Assigned task:
Beginning with the first line below, output every record verbatim and leave out the images.

(Records from a dataset)

#####

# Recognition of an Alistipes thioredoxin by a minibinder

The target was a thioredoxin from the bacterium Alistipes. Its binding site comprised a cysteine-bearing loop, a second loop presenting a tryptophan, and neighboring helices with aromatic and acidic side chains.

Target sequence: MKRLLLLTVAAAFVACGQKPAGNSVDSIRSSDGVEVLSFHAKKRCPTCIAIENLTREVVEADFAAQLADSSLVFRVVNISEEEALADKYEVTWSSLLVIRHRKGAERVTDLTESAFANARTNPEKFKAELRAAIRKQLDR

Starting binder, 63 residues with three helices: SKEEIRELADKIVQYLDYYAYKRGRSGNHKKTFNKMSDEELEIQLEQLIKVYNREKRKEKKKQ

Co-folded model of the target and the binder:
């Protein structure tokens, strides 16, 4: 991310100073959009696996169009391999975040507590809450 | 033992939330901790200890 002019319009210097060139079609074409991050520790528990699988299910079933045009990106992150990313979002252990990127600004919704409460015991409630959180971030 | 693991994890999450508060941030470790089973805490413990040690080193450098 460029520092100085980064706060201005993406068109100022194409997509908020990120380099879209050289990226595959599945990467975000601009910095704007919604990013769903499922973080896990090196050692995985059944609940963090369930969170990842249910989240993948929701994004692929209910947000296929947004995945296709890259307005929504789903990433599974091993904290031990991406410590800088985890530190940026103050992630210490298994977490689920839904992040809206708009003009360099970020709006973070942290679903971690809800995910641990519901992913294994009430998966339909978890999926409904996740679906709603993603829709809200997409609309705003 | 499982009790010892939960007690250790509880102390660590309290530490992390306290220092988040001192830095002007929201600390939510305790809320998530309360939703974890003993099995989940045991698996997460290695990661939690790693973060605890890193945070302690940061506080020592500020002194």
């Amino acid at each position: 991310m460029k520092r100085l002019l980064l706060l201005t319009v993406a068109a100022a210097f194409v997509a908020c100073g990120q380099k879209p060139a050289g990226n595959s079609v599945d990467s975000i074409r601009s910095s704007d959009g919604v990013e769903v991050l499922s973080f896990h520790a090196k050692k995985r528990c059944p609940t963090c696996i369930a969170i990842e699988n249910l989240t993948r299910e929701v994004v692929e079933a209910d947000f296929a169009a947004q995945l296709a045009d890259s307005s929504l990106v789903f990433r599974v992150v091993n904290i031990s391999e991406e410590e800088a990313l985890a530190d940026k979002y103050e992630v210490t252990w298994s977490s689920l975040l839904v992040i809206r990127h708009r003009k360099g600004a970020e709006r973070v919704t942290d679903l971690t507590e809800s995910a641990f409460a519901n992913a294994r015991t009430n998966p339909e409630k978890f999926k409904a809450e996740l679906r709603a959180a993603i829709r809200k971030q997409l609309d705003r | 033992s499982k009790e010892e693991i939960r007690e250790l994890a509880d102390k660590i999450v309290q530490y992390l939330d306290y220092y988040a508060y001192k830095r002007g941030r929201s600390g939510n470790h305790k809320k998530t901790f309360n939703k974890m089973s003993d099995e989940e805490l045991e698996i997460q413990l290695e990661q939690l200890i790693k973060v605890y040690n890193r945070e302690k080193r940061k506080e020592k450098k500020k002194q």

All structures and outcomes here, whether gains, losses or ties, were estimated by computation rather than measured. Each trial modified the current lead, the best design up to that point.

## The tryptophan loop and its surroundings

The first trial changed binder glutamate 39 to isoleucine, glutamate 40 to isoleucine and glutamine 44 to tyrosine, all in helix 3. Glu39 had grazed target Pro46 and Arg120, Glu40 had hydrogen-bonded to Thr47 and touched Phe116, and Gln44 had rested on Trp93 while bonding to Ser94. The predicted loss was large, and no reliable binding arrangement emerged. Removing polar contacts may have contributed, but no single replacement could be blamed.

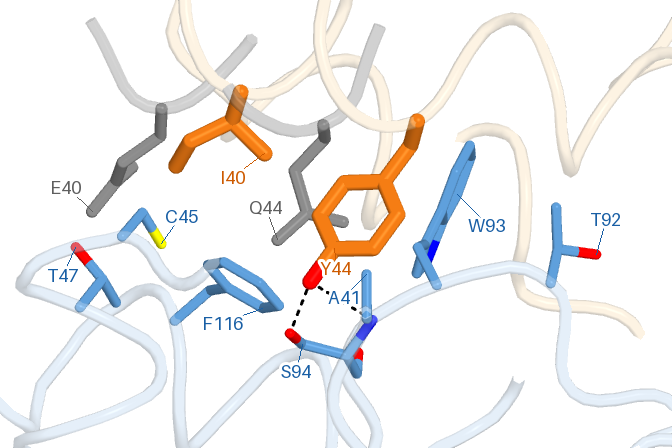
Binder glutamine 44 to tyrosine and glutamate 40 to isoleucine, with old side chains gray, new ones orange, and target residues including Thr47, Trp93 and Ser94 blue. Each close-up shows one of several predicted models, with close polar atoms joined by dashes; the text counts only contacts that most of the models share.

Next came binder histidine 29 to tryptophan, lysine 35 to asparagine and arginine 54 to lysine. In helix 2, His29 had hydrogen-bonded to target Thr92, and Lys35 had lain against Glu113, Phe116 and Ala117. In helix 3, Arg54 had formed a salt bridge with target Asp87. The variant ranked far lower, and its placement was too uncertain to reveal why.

#####

Result of this task:
# Recognition of an Alistipes thioredoxin by a minibinder

The target was a thioredoxin from the bacterium Alistipes. Its binding site comprised a cysteine-bearing loop, a second loop presenting a tryptophan, and neighboring helices with aromatic and acidic side chains.

Target sequence: MKRLLLLTVAAAFVACGQKPAGNSVDSIRSSDGVEVLSFHAKKRCPTCIAIENLTREVVEADFAAQLADSSLVFRVVNISEEEALADKYEVTWSSLLVIRHRKGAERVTDLTESAFANARTNPEKFKAELRAAIRKQLDR

Starting binder, 63 residues with three helices: SKEEIRELADKIVQYLDYYAYKRGRSGNHKKTFNKMSDEELEIQLEQLIKVYNREKRKEKKKQ

Co-folded model of the target and the binder:
């Protein structure tokens, strides 16, 4: 991310100073959009696996169009391999975040507590809450 | 033992939330901790200890 002019319009210097060139079609074409991050520790528990699988299910079933045009990106992150990313979002252990990127600004919704409460015991409630959180971030 | 693991994890999450508060941030470790089973805490413990040690080193450098 460029520092100085980064706060201005993406068109100022194409997509908020990120380099879209050289990226595959599945990467975000601009910095704007919604990013769903499922973080896990090196050692995985059944609940963090369930969170990842249910989240993948929701994004692929209910947000296929947004995945296709890259307005929504789903990433599974091993904290031990991406410590800088985890530190940026103050992630210490298994977490689920839904992040809206708009003009360099970020709006973070942290679903971690809800995910641990519901992913294994009430998966339909978890999926409904996740679906709603993603829709809200997409609309705003 | 499982009790010892939960007690250790509880102390660590309290530490992390306290220092988040001192830095002007929201600390939510305790809320998530309360939703974890003993099995989940045991698996997460290695990661939690790693973060605890890193945070302690940061506080020592500020002194």
């Amino acid at each position: 991310m460029k520092r100085l002019l980064l706060l201005t319009v993406a068109a100022a210097f194409v997509a908020c100073g990120q380099k879209p060139a050289g990226n595959s079609v599945d990467s975000i074409r601009s910095s704007d959009g919604v990013e769903v991050l499922s973080f896990h520790a090196k050692k995985r528990c059944p609940t963090c696996i369930a969170i990842e699988n249910l989240t993948r299910e929701v994004v692929e079933a209910d947000f296929a169009a947004q995945l296709a045009d890259s307005s929504l990106v789903f990433r599974v992150v091993n904290i031990s391999e991406e410590e800088a990313l985890a530190d940026k979002y103050e992630v210490t252990w298994s977490s689920l975040l839904v992040i809206r990127h708009r003009k360099g600004a970020e709006r973070v919704t942290d679903l971690t507590e809800s995910a641990f409460a519901n992913a294994r015991t009430n998966p339909e409630k978890f999926k409904a809450e996740l679906r709603a959180a993603i829709r809200k971030q997409l609309d705003r | 033992s499982k009790e010892e693991i939960r007690e250790l994890a509880d102390k660590i999450v309290q530490y992390l939330d306290y220092y988040a508060y001192k830095r002007g941030r929201s600390g939510n470790h305790k809320k998530t901790f309360n939703k974890m089973s003993d099995e989940e805490l045991e698996i997460q413990l290695e990661q939690l200890i790693k973060v605890y040690n890193r945070e302690k080193r940061k506080e020592k450098k500020k002194q």

All structures and outcomes here, whether gains, losses or ties, were estimated by computation rather than measured. Each trial modified the current lead, the best design up to that point.

## The tryptophan loop and its surroundings

The first trial changed binder glutamate 39 to isoleucine, glutamate 40 to isoleucine and glutamine 44 to tyrosine, all in helix 3. Glu39 had grazed target Pro46 and Arg120, Glu40 had hydrogen-bonded to Thr47 and touched Phe116, and Gln44 had rested on Trp93 while bonding to Ser94. The predicted loss was large, and no reliable binding arrangement emerged. Removing polar contacts may have contributed, but no single replacement could be blamed.

Binder glutamine 44 to tyrosine and glutamate 40 to isoleucine, with old side chains gray, new ones orange, and target residues including Thr47, Trp93 and Ser94 blue. Each close-up shows one of several predicted models, with close polar atoms joined by dashes; the text counts only contacts that most of the models share.

Next came binder histidine 29 to tryptophan, lysine 35 to asparagine and arginine 54 to lysine. In helix 2, His29 had hydrogen-bonded to target Thr92, and Lys35 had lain against Glu113, Phe116 and Ala117. In helix 3, Arg54 had formed a salt bridge with target Asp87. The variant ranked far lower, and its placement was too uncertain to reveal why.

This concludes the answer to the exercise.